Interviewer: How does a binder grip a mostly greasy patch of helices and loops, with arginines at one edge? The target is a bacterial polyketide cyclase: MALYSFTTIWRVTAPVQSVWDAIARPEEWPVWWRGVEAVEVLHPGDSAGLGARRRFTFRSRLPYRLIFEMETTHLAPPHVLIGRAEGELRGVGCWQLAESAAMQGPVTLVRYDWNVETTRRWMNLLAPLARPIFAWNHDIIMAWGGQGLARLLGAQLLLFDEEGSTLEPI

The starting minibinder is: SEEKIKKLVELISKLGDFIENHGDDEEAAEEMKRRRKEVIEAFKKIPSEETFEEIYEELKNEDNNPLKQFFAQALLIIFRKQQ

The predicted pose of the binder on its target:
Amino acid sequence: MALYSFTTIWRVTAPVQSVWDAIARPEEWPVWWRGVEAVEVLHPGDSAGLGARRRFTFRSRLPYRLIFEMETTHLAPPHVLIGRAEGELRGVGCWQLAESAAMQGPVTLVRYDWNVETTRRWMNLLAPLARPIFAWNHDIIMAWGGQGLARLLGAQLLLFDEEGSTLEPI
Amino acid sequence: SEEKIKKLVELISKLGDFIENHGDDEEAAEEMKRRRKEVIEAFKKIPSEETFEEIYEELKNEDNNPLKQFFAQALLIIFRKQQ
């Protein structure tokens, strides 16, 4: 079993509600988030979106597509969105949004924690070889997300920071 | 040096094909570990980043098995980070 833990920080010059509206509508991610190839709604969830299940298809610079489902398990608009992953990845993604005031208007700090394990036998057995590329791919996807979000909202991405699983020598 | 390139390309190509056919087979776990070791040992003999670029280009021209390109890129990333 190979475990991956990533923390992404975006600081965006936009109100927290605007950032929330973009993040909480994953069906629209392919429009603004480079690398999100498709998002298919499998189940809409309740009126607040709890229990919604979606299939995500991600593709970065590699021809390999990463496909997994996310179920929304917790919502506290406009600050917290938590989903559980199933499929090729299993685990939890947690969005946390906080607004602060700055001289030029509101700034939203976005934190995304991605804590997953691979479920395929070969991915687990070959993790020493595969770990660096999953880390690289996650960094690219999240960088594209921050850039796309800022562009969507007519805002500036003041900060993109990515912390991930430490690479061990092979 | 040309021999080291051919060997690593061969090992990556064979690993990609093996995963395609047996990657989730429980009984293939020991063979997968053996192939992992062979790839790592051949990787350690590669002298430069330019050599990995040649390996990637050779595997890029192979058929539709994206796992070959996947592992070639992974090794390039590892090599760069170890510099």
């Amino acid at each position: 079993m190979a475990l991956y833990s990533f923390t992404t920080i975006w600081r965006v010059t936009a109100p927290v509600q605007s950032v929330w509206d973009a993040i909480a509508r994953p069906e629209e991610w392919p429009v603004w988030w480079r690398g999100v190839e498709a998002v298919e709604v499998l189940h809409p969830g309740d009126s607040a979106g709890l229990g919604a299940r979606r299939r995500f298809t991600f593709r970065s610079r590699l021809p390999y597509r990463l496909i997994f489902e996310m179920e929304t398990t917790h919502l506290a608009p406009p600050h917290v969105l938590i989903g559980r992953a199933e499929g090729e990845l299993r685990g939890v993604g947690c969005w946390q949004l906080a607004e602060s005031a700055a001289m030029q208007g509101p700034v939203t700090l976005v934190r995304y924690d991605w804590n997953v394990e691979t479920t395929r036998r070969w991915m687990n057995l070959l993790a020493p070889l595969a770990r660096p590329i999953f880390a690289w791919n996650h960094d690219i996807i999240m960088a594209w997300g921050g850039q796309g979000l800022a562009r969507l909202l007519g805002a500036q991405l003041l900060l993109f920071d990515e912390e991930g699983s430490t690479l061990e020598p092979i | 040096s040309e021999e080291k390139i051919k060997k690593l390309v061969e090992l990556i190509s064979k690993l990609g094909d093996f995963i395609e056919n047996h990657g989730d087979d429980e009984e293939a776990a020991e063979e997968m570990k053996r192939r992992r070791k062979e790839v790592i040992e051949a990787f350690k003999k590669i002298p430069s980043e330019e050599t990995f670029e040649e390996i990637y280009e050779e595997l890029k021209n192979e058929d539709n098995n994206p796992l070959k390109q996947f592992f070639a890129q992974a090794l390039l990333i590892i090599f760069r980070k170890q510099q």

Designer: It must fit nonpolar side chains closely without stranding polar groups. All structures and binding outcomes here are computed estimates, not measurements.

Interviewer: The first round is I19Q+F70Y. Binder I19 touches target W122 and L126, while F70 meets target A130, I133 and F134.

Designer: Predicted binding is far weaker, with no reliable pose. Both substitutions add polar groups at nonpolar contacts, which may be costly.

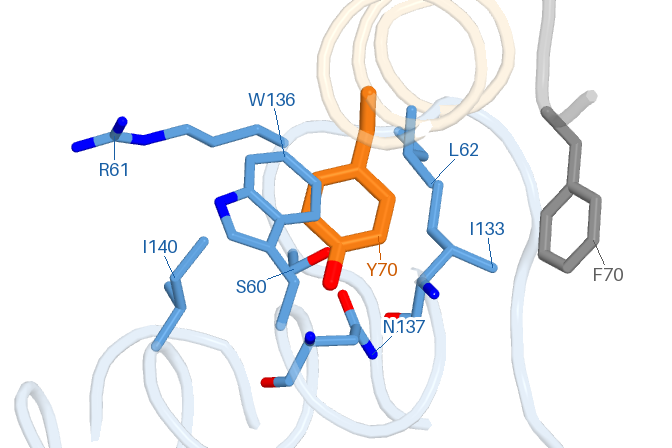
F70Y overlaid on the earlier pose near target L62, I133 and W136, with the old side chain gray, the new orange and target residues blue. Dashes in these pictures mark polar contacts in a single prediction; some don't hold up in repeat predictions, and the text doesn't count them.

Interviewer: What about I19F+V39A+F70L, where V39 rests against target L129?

==

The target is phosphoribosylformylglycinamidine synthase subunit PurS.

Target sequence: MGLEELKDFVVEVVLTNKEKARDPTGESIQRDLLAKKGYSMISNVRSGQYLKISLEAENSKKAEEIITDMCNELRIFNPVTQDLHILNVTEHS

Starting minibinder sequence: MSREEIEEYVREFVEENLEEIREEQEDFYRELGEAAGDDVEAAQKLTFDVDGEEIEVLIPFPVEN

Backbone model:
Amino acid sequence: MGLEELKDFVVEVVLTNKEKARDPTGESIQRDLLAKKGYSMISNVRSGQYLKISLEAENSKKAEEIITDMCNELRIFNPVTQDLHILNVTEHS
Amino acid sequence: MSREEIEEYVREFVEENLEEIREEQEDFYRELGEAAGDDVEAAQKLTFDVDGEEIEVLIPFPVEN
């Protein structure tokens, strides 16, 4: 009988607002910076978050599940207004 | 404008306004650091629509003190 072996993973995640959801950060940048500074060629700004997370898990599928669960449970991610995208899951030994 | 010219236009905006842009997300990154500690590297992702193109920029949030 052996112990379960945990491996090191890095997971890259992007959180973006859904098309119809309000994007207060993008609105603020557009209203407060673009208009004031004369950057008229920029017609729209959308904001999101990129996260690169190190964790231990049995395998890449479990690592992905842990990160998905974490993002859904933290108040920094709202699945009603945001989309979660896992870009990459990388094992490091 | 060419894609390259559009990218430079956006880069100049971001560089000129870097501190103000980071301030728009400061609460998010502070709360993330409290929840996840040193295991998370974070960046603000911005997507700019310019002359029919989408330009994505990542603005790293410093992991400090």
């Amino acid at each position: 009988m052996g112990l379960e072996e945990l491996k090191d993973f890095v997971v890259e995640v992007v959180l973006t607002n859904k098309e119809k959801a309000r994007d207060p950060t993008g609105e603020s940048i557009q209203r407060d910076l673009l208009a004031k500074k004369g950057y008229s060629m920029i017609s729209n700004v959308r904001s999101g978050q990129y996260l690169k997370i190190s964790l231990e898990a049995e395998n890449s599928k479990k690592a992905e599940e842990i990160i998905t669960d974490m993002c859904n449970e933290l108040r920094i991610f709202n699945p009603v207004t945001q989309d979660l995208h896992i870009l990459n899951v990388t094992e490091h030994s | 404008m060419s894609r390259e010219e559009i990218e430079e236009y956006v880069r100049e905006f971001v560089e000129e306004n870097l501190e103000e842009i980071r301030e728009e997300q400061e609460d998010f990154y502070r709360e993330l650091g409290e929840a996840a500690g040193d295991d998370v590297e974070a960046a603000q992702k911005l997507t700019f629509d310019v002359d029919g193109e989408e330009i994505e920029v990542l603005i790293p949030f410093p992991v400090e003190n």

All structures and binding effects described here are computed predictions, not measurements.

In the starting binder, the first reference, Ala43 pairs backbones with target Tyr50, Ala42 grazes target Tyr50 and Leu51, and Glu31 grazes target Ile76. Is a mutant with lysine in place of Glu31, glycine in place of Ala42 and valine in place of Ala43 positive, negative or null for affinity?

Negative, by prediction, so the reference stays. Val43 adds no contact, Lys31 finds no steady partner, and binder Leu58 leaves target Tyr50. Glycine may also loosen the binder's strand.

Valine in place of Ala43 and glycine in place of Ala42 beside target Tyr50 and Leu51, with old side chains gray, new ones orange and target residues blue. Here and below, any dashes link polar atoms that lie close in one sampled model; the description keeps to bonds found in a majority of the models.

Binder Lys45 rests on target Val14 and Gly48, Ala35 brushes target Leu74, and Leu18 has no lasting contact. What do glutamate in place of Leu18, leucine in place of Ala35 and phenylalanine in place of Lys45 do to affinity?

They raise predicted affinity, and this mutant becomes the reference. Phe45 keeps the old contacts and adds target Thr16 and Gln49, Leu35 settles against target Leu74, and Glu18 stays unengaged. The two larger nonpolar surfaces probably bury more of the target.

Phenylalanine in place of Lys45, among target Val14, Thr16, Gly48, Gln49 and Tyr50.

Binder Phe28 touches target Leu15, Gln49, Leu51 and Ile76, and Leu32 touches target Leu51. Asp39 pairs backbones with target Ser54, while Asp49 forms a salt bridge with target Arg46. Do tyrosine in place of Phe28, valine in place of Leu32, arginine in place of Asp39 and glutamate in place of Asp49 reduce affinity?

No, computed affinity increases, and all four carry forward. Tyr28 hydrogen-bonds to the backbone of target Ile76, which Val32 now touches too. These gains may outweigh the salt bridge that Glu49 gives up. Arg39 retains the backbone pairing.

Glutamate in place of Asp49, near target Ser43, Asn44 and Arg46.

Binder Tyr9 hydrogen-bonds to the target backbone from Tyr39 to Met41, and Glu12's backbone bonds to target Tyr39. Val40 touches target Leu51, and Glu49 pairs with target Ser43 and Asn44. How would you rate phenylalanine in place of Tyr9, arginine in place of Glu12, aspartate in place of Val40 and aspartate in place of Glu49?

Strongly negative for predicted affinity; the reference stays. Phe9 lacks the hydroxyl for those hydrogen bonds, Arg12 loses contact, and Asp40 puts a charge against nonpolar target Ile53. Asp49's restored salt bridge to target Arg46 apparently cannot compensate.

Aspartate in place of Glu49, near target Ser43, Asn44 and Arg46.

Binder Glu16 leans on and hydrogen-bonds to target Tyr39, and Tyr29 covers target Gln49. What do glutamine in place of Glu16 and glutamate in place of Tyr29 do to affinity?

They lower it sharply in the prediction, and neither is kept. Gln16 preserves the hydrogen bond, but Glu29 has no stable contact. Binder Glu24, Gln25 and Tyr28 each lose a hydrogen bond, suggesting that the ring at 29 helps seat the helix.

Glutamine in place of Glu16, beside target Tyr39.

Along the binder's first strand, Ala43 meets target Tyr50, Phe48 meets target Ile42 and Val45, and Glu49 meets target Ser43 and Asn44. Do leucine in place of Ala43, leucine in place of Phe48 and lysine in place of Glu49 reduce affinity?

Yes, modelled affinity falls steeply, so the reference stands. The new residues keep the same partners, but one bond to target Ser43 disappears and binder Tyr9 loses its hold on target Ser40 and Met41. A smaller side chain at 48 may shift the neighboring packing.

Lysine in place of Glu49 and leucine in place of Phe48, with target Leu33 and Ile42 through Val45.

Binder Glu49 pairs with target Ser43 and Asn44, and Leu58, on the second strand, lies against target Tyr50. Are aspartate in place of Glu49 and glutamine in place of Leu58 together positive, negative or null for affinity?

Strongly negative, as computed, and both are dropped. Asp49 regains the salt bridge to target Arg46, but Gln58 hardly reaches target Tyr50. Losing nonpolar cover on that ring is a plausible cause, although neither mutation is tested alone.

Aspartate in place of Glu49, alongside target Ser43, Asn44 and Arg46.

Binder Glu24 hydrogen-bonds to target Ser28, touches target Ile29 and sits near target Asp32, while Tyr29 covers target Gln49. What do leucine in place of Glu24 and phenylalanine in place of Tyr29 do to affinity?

* * *

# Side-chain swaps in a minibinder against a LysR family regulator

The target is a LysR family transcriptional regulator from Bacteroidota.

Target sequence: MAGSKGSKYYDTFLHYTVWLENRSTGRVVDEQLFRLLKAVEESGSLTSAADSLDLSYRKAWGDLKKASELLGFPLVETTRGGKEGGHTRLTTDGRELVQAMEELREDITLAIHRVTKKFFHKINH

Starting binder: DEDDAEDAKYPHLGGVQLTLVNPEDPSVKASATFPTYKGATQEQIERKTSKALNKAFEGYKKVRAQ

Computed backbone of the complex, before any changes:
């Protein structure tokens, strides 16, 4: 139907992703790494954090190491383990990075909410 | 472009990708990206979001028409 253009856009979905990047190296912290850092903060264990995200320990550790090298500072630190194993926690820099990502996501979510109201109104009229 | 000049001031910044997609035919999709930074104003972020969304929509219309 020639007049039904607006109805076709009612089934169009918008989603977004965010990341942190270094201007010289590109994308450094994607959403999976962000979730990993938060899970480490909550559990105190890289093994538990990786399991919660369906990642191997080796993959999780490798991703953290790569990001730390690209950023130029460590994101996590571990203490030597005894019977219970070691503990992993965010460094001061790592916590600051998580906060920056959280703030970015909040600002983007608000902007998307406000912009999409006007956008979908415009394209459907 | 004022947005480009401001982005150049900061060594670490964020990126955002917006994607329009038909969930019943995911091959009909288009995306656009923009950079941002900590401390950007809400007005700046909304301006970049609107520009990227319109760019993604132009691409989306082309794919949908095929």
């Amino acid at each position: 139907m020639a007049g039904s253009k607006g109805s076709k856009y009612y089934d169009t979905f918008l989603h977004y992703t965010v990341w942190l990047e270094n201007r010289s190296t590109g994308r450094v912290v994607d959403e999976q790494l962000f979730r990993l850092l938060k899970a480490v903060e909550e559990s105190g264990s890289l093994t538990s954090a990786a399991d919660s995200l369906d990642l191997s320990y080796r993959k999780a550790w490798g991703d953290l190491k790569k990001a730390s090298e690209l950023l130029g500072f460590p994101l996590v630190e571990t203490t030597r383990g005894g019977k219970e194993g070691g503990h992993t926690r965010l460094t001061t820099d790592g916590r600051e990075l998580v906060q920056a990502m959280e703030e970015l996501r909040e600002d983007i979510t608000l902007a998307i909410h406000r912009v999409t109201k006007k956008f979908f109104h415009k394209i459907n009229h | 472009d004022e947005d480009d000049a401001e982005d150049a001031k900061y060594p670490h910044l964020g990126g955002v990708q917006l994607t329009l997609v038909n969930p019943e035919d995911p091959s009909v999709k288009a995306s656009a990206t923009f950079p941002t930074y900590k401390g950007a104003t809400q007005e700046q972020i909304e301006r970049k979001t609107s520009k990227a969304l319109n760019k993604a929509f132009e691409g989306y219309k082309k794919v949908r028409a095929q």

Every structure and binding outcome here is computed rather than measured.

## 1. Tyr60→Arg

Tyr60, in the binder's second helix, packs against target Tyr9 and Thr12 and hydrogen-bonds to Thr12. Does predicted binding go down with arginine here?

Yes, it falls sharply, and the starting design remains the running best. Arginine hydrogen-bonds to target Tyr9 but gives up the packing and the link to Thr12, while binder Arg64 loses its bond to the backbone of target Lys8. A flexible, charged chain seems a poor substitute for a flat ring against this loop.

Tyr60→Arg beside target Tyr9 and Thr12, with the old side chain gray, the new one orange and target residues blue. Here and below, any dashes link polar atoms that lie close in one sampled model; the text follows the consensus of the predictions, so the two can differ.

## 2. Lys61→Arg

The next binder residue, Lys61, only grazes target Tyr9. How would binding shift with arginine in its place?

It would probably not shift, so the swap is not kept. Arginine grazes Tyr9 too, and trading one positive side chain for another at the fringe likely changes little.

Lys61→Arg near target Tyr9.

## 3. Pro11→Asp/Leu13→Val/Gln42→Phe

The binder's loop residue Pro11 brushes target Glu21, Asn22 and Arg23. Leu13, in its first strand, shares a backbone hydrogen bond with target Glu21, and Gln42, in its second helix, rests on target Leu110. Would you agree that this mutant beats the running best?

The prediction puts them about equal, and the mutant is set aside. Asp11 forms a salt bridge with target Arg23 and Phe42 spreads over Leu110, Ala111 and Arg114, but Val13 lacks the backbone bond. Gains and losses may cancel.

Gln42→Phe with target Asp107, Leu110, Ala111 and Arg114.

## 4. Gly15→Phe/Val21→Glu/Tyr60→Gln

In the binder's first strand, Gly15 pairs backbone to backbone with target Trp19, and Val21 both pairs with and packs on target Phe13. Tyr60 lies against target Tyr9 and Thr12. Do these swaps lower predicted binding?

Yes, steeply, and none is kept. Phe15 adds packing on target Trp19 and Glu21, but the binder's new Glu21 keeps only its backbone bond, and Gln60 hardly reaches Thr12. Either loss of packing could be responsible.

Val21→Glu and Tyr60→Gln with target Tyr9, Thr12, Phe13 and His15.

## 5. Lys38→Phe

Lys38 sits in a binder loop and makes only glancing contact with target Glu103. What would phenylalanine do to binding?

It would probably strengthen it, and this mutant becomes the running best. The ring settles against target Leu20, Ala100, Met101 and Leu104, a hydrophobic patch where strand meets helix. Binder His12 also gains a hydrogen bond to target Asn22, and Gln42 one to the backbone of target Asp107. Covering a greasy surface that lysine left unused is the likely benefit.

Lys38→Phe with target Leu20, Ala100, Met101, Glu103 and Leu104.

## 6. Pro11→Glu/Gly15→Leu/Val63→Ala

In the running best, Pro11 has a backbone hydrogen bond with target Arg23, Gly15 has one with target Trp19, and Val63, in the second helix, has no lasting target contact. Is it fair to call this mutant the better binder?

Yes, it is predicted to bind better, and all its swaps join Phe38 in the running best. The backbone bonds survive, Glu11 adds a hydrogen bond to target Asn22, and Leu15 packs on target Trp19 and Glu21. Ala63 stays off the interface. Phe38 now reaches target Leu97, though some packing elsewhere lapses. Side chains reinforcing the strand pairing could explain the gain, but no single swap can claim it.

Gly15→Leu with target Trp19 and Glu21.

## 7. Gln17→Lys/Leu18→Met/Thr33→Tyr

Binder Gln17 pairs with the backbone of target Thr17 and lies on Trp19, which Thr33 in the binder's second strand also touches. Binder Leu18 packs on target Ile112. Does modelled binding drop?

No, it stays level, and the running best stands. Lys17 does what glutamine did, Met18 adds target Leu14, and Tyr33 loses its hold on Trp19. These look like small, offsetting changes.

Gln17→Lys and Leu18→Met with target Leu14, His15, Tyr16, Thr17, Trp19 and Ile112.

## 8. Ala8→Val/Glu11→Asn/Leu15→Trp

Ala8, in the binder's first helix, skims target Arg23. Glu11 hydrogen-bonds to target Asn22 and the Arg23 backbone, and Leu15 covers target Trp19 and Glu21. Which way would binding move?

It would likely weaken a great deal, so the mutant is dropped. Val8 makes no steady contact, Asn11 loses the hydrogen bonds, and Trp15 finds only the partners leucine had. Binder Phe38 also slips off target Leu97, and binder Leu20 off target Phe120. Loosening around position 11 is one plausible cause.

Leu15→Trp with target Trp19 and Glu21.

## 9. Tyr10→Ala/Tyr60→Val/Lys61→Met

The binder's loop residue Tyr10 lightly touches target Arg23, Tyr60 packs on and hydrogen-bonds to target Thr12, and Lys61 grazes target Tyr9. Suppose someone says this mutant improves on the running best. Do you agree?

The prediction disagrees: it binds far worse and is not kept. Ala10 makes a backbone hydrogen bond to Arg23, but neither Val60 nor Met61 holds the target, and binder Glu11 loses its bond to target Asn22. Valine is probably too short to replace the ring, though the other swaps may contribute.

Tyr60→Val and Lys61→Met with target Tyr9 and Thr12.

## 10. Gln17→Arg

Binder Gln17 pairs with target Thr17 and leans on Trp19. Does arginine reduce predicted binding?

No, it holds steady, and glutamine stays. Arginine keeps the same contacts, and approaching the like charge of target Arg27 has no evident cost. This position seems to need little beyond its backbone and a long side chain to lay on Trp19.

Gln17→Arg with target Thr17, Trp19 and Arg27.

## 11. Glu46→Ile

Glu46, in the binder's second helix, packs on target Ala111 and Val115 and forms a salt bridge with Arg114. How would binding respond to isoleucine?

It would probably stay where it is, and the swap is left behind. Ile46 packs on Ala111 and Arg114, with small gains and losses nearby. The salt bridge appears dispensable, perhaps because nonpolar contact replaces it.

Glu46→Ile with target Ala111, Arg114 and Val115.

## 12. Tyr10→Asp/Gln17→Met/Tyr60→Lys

__EXERCISE DIRECTIONS__: List all lines from the entries that include the word "lower".

__SOLUTION FOR THIS PROBLEM__:
They lower it sharply in the prediction, and neither is kept. Gln16 preserves the hydrogen bond, but Glu29 has no stable contact. Binder Glu24, Gln25 and Tyr28 each lose a hydrogen bond, suggesting that the ring at 29 helps seat the helix.
In the binder's first strand, Gly15 pairs backbone to backbone with target Trp19, and Val21 both pairs with and packs on target Phe13. Tyr60 lies against target Tyr9 and Thr12. Do these swaps lower predicted binding?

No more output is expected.